WORK REQUIRED — Could you copy exactly the lines below from the one with "All structures and" to the one with "p.Arg102Lys, with no", inclusive, leaving out any pictures?

───── DATASET ENTRIES

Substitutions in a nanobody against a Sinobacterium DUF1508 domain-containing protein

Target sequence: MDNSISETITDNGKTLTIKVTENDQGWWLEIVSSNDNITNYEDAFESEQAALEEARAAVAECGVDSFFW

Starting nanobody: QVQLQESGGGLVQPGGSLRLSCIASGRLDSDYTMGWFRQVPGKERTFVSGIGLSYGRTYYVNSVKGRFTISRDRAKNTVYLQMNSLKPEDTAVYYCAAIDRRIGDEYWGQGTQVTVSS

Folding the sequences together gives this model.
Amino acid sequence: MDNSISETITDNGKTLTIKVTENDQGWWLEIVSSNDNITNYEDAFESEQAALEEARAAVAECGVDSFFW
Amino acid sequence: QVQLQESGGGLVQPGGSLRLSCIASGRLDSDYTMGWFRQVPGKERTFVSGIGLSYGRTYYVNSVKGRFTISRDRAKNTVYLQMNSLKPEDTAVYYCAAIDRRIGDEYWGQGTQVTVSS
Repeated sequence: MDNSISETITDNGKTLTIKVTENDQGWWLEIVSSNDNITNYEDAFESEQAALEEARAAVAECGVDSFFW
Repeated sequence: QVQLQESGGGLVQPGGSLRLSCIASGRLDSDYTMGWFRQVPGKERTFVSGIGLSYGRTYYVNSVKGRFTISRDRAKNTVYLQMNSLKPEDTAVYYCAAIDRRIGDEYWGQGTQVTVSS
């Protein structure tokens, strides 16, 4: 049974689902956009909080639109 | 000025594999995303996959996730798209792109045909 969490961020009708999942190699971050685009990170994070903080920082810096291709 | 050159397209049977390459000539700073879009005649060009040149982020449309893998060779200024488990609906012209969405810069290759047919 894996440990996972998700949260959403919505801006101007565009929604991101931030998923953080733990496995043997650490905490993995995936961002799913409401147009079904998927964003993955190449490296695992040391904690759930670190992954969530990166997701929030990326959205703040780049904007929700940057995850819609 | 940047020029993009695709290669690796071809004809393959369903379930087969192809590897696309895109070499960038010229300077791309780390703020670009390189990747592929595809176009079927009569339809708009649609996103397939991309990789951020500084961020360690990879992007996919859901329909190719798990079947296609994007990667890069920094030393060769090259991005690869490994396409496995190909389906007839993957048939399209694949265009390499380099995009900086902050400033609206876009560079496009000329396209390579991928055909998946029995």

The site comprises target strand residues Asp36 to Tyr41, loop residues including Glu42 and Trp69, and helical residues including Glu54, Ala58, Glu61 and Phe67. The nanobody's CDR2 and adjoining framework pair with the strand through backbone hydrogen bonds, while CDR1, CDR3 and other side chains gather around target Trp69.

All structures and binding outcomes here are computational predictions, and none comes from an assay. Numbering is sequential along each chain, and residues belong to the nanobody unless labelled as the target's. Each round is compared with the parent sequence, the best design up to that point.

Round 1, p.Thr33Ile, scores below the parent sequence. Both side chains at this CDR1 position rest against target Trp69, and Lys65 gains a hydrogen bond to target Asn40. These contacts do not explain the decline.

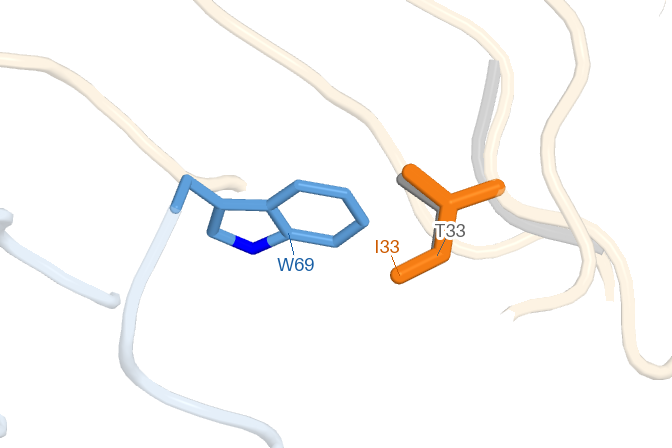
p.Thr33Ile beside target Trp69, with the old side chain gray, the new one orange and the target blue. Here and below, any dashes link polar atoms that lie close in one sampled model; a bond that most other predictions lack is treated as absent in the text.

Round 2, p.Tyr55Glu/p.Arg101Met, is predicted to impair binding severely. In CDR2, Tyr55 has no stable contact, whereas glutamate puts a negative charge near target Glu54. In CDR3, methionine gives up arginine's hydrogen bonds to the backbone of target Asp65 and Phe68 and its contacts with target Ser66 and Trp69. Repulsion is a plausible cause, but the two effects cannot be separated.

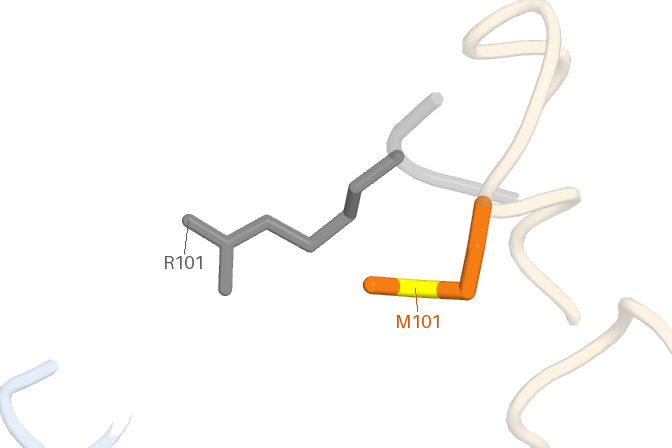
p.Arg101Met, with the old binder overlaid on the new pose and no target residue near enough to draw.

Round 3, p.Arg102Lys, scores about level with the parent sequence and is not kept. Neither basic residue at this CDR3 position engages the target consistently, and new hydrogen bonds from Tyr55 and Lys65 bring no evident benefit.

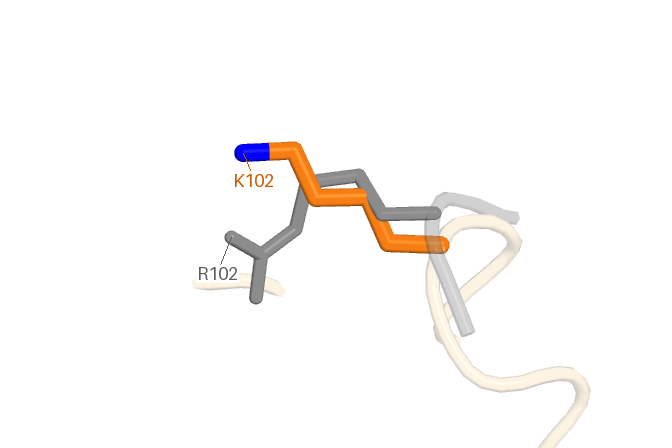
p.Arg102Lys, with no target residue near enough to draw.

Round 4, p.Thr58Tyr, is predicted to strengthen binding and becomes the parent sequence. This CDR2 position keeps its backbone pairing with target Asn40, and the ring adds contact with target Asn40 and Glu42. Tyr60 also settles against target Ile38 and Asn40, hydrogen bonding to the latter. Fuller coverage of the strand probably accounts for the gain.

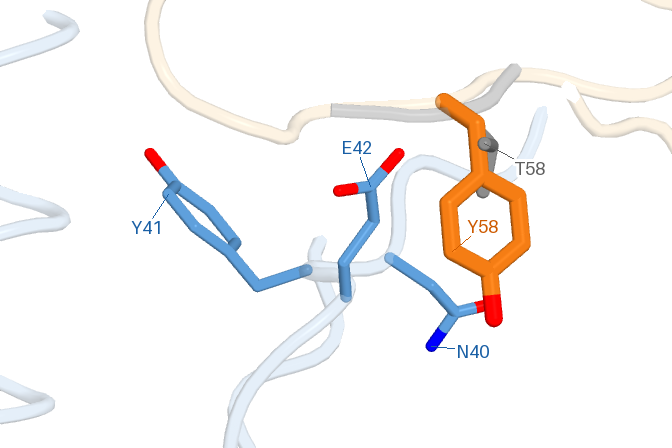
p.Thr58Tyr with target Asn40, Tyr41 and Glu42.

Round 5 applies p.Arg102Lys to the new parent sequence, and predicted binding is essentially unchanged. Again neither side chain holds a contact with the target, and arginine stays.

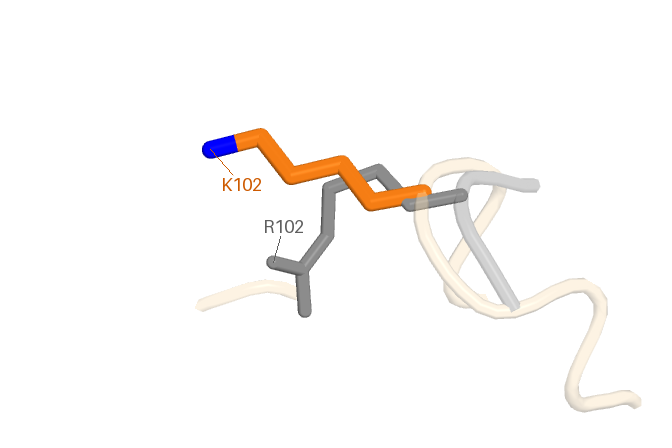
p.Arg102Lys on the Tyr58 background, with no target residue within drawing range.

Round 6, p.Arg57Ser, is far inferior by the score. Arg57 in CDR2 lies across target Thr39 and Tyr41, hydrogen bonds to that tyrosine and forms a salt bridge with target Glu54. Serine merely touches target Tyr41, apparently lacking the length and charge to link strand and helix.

──────────

OUTPUT OF THE EXERCISE —
All structures and binding outcomes here are computational predictions, and none comes from an assay. Numbering is sequential along each chain, and residues belong to the nanobody unless labelled as the target's. Each round is compared with the parent sequence, the best design up to that point.

Round 1, p.Thr33Ile, scores below the parent sequence. Both side chains at this CDR1 position rest against target Trp69, and Lys65 gains a hydrogen bond to target Asn40. These contacts do not explain the decline.

p.Thr33Ile beside target Trp69, with the old side chain gray, the new one orange and the target blue. Here and below, any dashes link polar atoms that lie close in one sampled model; a bond that most other predictions lack is treated as absent in the text.

Round 2, p.Tyr55Glu/p.Arg101Met, is predicted to impair binding severely. In CDR2, Tyr55 has no stable contact, whereas glutamate puts a negative charge near target Glu54. In CDR3, methionine gives up arginine's hydrogen bonds to the backbone of target Asp65 and Phe68 and its contacts with target Ser66 and Trp69. Repulsion is a plausible cause, but the two effects cannot be separated.

p.Arg101Met, with the old binder overlaid on the new pose and no target residue near enough to draw.

Round 3, p.Arg102Lys, scores about level with the parent sequence and is not kept. Neither basic residue at this CDR3 position engages the target consistently, and new hydrogen bonds from Tyr55 and Lys65 bring no evident benefit.

p.Arg102Lys, with no target residue near enough to draw.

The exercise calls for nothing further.